Wherever the string "surface" turns up in the data, copy the whole line.
*** Supplied material Section Begins ***
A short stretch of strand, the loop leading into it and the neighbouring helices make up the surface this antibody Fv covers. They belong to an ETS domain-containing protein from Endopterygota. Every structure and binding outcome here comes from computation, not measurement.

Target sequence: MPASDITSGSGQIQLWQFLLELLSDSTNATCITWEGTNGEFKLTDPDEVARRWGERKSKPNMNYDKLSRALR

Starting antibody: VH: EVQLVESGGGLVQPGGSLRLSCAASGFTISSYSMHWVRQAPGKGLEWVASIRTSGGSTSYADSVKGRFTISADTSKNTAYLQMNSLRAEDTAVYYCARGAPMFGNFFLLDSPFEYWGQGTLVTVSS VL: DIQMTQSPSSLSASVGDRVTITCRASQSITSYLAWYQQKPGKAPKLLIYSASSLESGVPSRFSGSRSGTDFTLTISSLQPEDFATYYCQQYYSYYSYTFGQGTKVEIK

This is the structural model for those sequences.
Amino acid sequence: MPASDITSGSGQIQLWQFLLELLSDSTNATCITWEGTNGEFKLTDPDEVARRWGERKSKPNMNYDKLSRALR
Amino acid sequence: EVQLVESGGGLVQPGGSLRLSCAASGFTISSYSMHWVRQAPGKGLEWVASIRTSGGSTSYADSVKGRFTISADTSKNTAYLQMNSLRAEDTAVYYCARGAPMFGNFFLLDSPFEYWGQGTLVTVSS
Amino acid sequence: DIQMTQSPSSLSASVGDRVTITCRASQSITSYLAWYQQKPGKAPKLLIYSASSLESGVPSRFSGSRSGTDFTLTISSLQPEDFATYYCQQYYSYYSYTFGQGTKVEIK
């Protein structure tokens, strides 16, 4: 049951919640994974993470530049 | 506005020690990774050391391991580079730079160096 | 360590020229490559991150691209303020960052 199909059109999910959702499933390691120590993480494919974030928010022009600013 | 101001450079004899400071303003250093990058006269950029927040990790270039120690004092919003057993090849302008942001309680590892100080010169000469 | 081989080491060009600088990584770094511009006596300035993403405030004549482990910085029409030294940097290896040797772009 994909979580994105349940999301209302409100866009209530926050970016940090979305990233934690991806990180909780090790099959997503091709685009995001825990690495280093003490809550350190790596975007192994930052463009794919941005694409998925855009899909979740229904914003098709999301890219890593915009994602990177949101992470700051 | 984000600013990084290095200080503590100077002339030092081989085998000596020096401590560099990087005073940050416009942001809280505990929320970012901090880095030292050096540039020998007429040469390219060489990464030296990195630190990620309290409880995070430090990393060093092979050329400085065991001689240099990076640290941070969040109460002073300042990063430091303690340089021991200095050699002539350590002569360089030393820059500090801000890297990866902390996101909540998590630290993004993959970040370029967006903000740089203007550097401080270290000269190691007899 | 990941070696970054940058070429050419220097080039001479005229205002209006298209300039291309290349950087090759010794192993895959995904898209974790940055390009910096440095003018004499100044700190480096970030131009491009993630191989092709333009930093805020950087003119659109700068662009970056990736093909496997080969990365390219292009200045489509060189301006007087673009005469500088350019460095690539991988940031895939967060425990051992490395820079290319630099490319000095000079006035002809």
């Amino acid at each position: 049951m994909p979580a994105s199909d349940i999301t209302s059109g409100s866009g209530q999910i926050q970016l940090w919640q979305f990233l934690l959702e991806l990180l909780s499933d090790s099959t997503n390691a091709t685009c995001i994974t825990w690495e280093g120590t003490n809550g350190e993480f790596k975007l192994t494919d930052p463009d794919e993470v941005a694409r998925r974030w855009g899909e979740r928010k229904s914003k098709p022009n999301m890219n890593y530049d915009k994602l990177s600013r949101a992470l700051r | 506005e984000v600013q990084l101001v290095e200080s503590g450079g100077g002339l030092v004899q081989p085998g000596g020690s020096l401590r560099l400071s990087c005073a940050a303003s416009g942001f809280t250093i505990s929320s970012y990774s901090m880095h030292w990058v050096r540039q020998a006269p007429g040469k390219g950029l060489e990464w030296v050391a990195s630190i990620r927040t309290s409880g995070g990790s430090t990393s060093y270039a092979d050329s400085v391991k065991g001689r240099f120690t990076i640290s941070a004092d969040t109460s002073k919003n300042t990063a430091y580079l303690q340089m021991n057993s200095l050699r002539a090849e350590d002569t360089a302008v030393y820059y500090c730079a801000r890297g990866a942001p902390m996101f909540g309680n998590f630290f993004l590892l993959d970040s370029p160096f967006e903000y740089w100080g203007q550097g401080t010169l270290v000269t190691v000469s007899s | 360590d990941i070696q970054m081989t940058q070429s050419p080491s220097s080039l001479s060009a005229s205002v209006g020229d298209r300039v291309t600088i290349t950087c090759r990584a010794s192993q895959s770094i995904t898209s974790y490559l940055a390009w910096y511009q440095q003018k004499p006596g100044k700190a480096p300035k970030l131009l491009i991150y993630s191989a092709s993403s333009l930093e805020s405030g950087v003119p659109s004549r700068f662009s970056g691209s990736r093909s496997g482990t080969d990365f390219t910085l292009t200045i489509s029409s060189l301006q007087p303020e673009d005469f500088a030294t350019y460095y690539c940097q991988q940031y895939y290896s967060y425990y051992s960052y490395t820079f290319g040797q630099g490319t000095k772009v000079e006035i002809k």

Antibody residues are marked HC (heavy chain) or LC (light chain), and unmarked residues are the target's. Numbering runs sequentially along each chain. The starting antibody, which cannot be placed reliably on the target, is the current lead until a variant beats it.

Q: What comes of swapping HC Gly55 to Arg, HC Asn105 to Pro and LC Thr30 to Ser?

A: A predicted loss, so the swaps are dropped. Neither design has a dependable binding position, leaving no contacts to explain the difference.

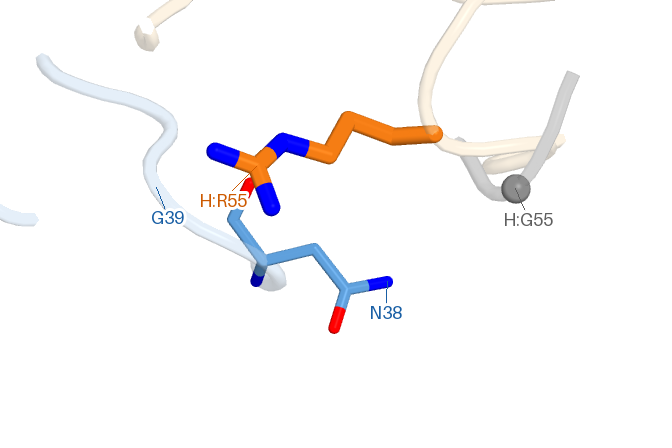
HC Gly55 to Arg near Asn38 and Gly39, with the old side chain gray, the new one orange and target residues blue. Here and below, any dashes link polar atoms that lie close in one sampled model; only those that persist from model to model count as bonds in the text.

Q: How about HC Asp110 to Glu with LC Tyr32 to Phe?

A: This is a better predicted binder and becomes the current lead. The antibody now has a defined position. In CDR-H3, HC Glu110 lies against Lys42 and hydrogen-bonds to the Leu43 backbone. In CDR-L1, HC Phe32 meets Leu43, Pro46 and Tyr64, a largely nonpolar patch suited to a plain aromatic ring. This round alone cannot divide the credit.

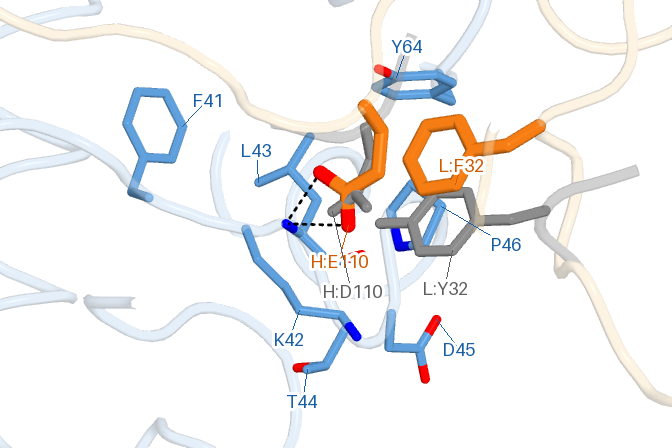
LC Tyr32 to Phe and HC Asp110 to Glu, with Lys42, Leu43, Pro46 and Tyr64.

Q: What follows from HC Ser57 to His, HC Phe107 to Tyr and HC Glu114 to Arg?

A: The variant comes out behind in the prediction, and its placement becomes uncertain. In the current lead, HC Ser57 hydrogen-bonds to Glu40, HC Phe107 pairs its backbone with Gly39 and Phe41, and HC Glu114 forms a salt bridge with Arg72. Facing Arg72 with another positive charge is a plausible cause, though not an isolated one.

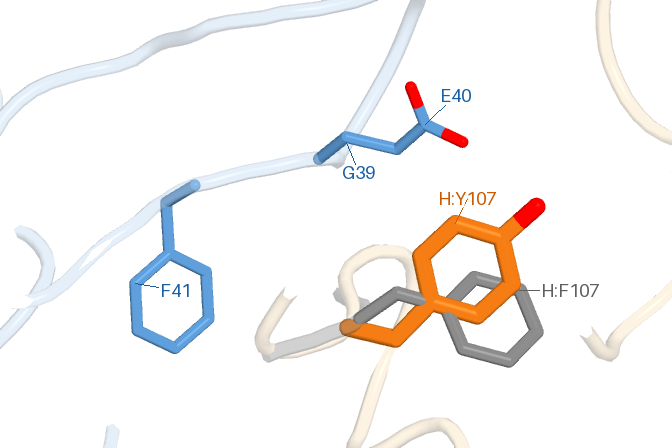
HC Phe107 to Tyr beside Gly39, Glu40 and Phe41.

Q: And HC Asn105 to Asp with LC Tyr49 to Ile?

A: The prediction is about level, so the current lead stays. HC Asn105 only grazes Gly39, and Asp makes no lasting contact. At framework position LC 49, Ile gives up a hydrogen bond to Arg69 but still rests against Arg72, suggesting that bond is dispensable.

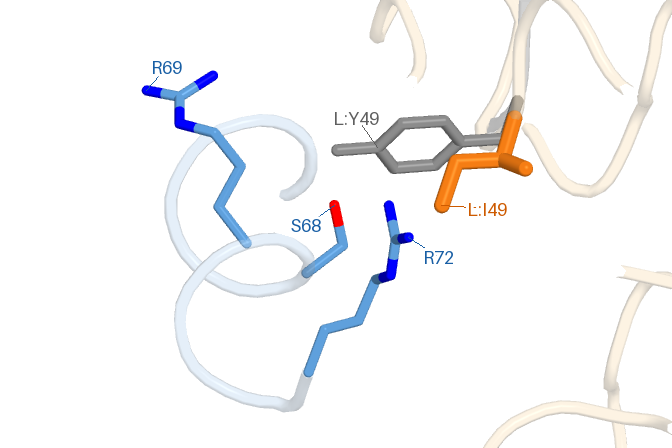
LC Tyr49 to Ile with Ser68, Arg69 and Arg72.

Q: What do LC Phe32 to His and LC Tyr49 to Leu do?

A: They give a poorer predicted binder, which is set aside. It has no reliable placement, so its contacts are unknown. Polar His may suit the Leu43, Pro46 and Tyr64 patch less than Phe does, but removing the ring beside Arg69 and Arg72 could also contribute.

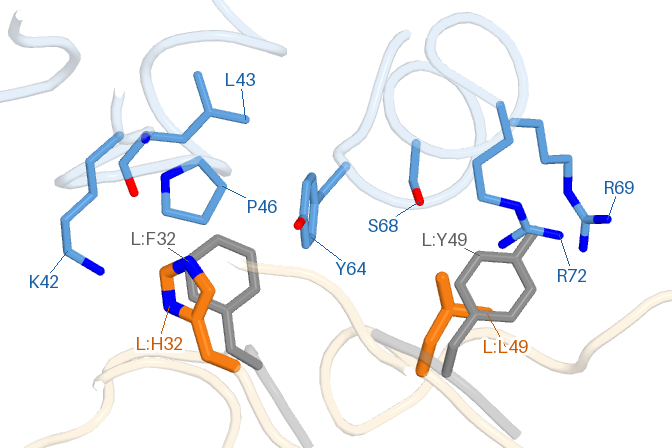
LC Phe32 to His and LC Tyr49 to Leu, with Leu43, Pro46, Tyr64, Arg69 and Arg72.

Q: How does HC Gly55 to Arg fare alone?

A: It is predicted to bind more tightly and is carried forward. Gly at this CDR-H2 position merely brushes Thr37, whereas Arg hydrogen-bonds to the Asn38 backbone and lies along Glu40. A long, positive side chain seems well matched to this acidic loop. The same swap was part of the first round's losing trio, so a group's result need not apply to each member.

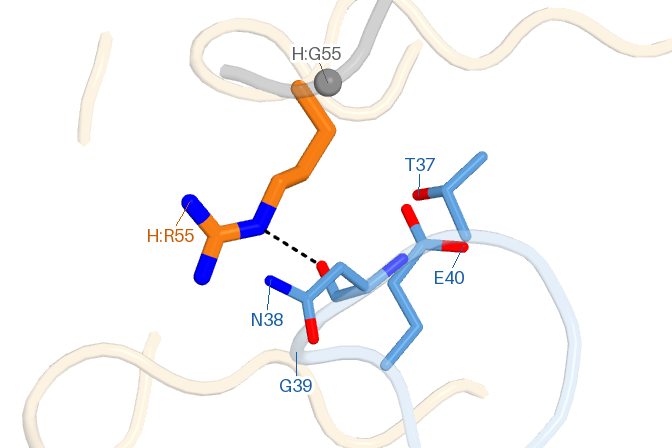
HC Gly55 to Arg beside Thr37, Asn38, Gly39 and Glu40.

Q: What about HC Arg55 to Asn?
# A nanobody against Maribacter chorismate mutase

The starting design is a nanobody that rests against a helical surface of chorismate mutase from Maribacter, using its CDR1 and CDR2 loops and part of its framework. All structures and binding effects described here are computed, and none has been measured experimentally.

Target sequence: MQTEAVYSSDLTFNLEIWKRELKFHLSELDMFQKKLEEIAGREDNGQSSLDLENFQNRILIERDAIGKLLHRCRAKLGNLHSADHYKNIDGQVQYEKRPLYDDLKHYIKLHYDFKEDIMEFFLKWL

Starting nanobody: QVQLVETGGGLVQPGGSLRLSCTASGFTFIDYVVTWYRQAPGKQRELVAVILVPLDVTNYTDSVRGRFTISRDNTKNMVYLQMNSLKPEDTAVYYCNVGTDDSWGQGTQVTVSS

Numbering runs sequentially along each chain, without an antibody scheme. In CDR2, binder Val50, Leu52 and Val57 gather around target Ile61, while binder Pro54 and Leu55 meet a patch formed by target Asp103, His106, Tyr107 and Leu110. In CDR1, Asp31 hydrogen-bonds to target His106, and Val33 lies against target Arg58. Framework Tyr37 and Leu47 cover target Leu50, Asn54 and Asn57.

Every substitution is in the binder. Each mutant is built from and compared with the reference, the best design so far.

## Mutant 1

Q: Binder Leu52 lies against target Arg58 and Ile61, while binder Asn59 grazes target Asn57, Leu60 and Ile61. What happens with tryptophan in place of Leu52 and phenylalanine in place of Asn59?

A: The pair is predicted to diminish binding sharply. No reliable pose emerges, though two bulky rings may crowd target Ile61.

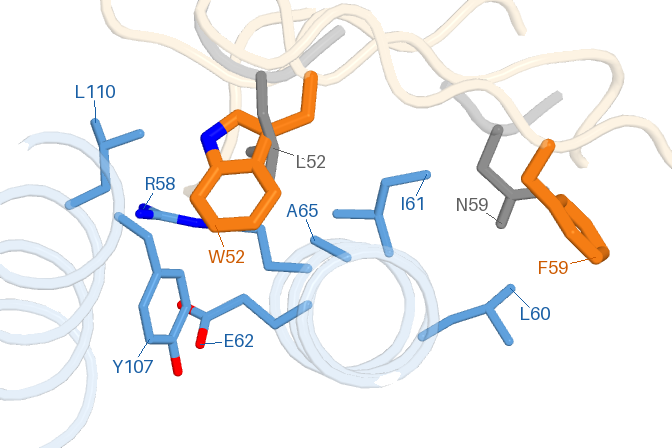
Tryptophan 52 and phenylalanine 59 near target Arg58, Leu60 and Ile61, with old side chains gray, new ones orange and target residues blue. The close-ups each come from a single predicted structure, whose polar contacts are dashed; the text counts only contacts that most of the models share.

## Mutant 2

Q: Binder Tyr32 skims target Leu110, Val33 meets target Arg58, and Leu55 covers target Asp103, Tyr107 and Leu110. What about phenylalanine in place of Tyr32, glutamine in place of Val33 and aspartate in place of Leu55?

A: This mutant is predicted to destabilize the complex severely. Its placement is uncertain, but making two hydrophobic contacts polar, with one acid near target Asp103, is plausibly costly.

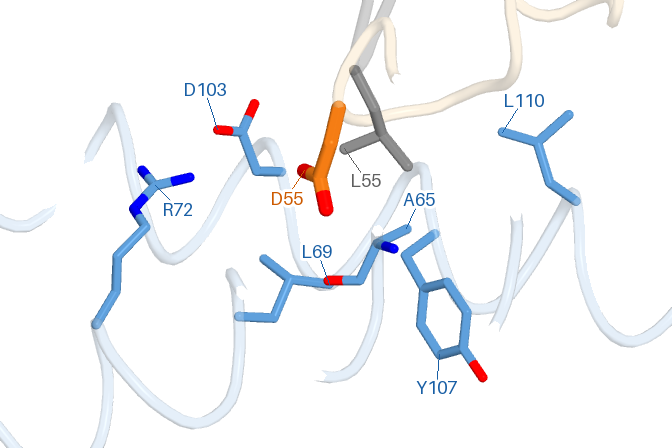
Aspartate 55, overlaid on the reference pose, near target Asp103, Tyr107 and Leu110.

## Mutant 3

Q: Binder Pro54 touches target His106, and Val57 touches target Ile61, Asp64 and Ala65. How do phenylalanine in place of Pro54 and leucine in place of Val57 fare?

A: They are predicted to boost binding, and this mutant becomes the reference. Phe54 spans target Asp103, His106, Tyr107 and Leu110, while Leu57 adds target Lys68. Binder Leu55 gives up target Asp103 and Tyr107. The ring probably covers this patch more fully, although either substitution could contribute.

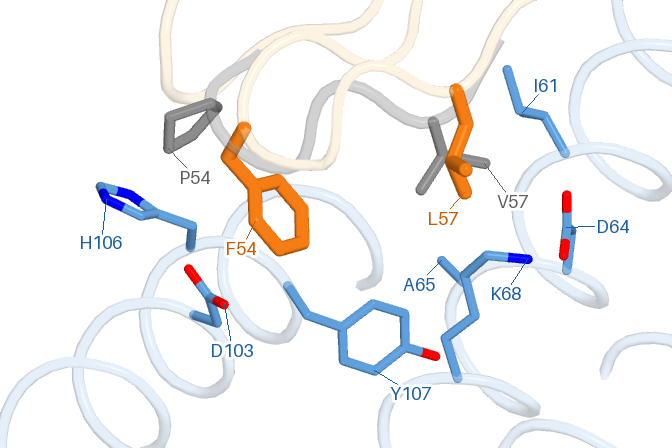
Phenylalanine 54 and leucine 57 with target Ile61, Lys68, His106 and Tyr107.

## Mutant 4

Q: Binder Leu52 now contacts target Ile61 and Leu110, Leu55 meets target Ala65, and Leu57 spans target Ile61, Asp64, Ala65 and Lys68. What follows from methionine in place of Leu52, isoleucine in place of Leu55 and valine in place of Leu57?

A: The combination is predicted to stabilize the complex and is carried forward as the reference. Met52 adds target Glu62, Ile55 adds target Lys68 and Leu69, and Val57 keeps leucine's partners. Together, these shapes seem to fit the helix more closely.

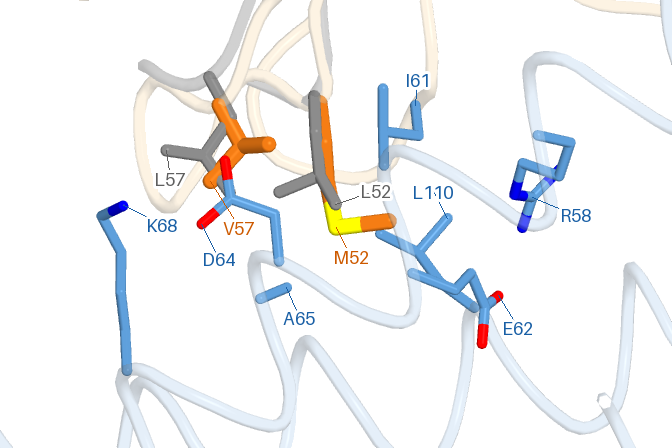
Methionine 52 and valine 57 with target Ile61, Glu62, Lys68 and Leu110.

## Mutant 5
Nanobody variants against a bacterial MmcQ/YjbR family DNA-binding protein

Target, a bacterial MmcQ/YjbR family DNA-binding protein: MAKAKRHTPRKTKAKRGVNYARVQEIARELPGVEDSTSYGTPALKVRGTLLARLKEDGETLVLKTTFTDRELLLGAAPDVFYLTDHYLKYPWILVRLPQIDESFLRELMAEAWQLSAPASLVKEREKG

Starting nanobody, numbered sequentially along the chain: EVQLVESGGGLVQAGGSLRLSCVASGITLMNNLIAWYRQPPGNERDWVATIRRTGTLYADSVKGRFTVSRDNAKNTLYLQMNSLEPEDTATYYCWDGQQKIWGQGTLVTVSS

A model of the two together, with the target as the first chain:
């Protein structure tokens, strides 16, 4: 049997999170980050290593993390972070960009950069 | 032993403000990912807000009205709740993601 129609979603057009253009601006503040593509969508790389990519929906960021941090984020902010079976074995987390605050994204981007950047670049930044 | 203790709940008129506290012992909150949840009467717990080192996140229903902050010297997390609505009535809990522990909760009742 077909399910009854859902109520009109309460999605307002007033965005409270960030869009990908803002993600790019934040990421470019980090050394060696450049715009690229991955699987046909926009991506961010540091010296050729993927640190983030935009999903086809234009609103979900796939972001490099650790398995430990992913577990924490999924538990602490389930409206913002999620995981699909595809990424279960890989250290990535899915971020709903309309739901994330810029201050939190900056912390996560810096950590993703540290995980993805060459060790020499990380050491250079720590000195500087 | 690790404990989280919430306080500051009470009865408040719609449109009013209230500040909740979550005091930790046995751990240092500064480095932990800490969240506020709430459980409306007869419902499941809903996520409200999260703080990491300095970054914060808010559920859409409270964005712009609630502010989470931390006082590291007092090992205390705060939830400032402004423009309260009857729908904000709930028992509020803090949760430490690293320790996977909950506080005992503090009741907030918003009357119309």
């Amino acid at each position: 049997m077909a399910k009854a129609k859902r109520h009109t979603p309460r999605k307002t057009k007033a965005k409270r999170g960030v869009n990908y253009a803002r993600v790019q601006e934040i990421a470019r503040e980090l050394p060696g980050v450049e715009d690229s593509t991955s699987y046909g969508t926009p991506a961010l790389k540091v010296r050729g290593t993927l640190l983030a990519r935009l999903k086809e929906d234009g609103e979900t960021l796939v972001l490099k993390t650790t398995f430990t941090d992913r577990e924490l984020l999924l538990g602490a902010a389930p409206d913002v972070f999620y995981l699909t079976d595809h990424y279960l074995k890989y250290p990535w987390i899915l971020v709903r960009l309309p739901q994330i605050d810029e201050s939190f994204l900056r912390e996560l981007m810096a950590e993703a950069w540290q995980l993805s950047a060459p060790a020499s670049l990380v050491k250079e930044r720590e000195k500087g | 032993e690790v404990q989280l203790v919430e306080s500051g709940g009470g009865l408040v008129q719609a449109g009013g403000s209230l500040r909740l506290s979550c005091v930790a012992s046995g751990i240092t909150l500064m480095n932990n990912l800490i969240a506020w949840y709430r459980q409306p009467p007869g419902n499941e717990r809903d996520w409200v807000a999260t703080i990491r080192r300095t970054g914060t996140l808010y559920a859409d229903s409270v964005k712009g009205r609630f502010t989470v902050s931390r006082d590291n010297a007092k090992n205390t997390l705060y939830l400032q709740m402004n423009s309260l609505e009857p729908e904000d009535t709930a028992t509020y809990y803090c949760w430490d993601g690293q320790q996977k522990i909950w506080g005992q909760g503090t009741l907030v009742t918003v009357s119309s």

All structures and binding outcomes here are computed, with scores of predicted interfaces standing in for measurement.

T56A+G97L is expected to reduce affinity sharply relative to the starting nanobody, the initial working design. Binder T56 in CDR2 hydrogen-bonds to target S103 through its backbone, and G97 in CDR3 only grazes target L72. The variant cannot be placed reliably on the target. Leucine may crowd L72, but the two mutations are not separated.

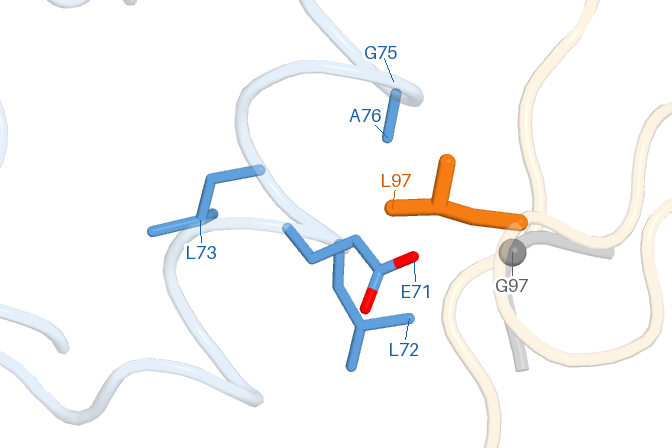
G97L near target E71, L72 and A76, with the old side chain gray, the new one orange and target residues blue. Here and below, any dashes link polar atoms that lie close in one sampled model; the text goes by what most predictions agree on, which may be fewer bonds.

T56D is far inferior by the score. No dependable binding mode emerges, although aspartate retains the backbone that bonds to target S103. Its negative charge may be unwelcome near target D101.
*** Supplied material Section Ends ***
Answer to this problem:
A short stretch of strand, the loop leading into it and the neighbouring helices make up the surface this antibody Fv covers. They belong to an ETS domain-containing protein from Endopterygota. Every structure and binding outcome here comes from computation, not measurement.
The starting design is a nanobody that rests against a helical surface of chorismate mutase from Maribacter, using its CDR1 and CDR2 loops and part of its framework. All structures and binding effects described here are computed, and none has been measured experimentally.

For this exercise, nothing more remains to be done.